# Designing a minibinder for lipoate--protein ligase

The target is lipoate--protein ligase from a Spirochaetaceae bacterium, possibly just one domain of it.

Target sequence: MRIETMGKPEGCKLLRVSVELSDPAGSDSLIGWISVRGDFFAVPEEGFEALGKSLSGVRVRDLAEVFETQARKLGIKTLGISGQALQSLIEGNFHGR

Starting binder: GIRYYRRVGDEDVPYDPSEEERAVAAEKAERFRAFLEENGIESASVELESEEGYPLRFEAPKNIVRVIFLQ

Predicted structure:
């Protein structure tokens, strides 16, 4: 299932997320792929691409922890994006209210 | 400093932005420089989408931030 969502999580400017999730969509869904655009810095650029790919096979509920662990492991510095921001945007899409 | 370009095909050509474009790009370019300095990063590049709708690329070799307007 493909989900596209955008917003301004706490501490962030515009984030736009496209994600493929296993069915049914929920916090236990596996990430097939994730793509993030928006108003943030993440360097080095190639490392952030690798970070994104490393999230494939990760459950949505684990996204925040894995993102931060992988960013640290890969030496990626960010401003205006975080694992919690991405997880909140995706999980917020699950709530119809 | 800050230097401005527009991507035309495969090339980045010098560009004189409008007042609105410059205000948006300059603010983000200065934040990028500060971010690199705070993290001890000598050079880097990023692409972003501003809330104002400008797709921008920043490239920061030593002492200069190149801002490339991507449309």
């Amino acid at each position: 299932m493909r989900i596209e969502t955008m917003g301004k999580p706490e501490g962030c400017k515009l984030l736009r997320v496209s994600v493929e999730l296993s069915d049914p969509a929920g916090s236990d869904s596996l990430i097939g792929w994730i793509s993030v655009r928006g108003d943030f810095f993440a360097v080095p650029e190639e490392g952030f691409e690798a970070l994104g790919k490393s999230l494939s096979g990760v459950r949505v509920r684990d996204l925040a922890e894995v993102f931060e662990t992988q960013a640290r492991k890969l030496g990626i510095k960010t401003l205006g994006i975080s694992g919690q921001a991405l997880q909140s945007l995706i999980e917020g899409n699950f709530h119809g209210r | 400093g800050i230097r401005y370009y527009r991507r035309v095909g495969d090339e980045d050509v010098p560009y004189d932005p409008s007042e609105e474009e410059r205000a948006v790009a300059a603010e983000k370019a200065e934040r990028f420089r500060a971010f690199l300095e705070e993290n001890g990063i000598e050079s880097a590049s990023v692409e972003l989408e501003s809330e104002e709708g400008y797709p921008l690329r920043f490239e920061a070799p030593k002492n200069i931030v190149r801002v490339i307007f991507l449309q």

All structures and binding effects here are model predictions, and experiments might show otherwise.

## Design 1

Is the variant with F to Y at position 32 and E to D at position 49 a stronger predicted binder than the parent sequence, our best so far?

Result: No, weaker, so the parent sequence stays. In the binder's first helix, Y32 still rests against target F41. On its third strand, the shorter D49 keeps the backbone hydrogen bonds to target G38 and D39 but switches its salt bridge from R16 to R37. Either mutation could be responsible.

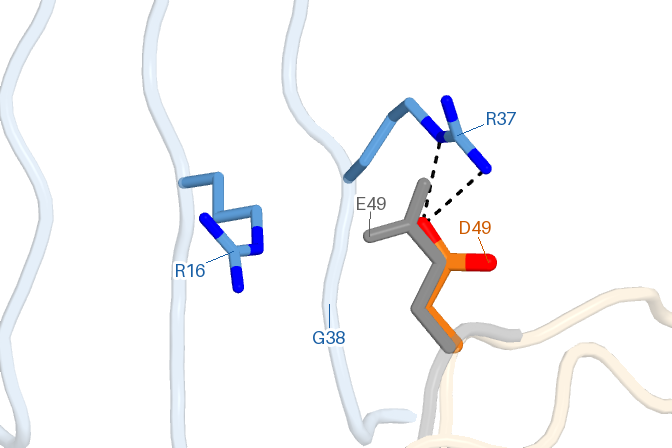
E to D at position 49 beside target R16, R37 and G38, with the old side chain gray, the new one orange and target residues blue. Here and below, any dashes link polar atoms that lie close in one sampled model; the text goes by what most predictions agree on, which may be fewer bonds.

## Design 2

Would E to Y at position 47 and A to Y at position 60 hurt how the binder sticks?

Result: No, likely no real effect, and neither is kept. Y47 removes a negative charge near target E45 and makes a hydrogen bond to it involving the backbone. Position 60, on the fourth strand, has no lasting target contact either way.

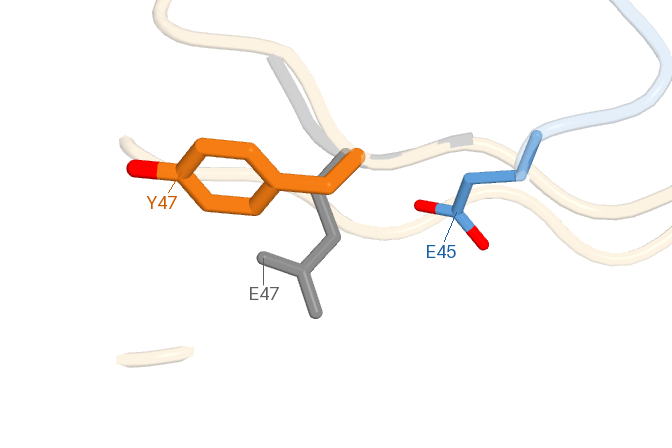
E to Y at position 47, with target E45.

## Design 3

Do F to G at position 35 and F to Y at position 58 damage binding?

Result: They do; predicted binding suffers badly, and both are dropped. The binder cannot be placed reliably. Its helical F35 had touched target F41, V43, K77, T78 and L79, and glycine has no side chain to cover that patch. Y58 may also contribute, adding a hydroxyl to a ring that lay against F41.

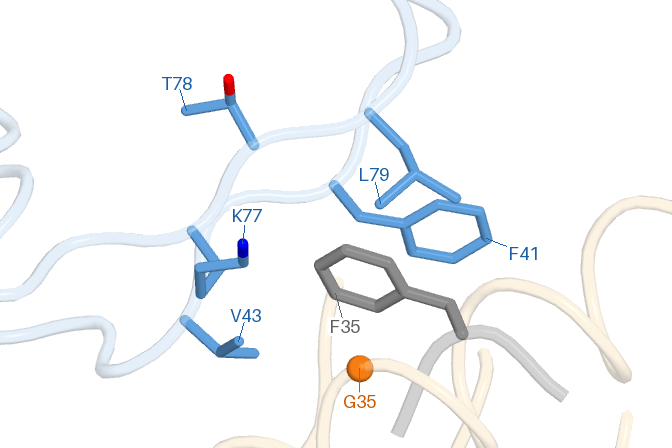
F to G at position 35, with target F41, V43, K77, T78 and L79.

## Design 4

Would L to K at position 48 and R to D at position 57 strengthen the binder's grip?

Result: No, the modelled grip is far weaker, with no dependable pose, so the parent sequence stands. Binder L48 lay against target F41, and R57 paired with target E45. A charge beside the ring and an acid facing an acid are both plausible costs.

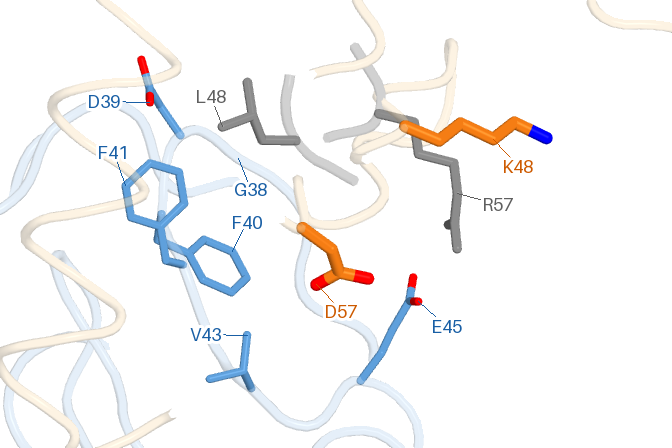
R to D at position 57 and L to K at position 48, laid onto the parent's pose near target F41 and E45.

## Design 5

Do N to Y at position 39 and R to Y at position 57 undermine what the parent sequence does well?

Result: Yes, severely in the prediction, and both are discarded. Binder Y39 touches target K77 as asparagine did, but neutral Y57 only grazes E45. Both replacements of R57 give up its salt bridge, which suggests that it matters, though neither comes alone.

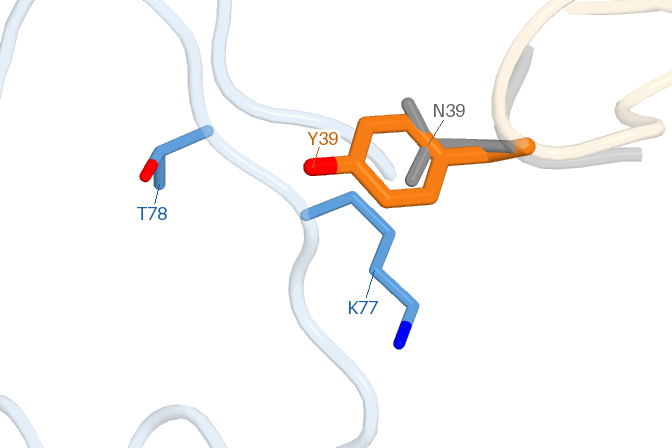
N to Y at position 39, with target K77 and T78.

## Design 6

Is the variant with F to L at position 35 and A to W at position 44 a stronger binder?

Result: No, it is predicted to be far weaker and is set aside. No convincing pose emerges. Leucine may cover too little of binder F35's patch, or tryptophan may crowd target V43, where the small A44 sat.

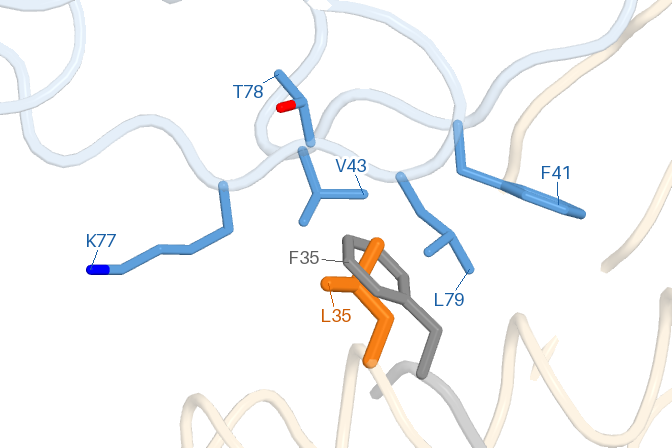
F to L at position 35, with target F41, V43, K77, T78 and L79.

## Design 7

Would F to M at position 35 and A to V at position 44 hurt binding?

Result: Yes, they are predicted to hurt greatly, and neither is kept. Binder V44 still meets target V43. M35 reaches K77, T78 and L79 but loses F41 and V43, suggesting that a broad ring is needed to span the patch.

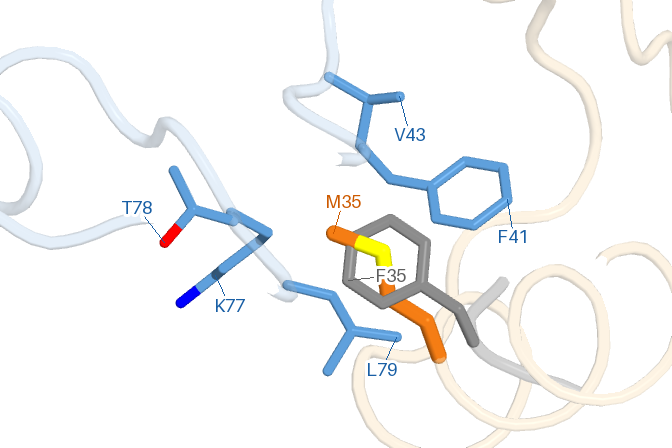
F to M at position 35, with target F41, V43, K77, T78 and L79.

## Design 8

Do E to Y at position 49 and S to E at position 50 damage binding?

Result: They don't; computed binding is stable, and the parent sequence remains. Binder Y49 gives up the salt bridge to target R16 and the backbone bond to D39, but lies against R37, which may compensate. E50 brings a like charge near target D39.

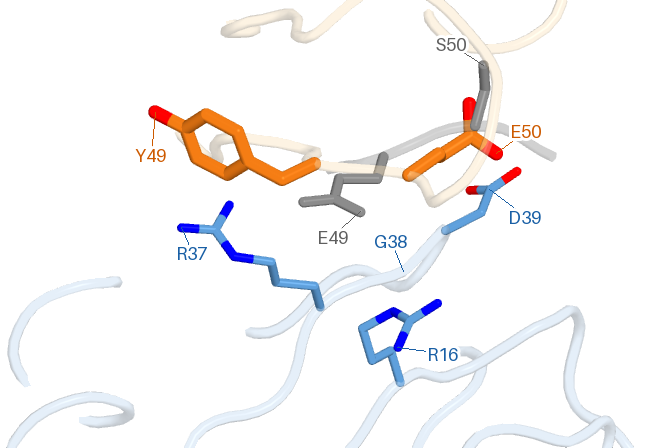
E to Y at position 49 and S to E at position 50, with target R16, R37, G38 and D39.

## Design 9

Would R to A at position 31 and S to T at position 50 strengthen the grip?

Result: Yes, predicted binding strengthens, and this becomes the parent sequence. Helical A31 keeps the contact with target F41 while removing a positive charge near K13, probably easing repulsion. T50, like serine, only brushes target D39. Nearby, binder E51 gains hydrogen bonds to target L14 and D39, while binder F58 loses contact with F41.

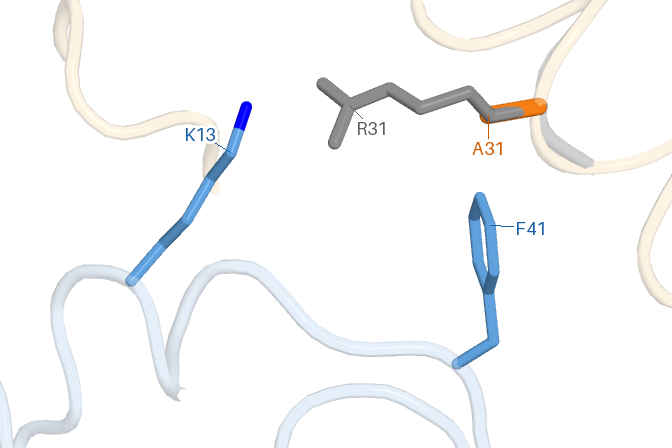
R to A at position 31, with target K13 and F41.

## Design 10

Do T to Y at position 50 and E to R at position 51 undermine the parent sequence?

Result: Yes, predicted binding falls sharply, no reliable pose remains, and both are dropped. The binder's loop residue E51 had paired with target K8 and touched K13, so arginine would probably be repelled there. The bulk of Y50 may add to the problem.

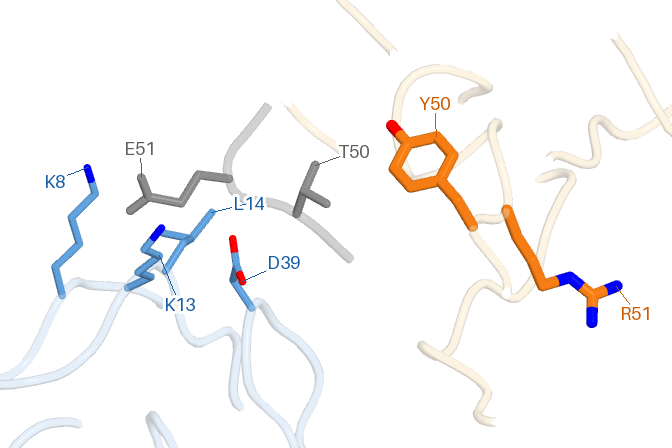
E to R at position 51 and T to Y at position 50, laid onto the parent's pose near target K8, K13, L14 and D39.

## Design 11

┄┄┄┄┄┄┄┄┄┄

Take every line above that includes "what" and list it.

E to D at position 49 beside target R16, R37 and G38, with the old side chain gray, the new one orange and target residues blue. Here and below, any dashes link polar atoms that lie close in one sampled model; the text goes by what most predictions agree on, which may be fewer bonds.
Do N to Y at position 39 and R to Y at position 57 undermine what the parent sequence does well?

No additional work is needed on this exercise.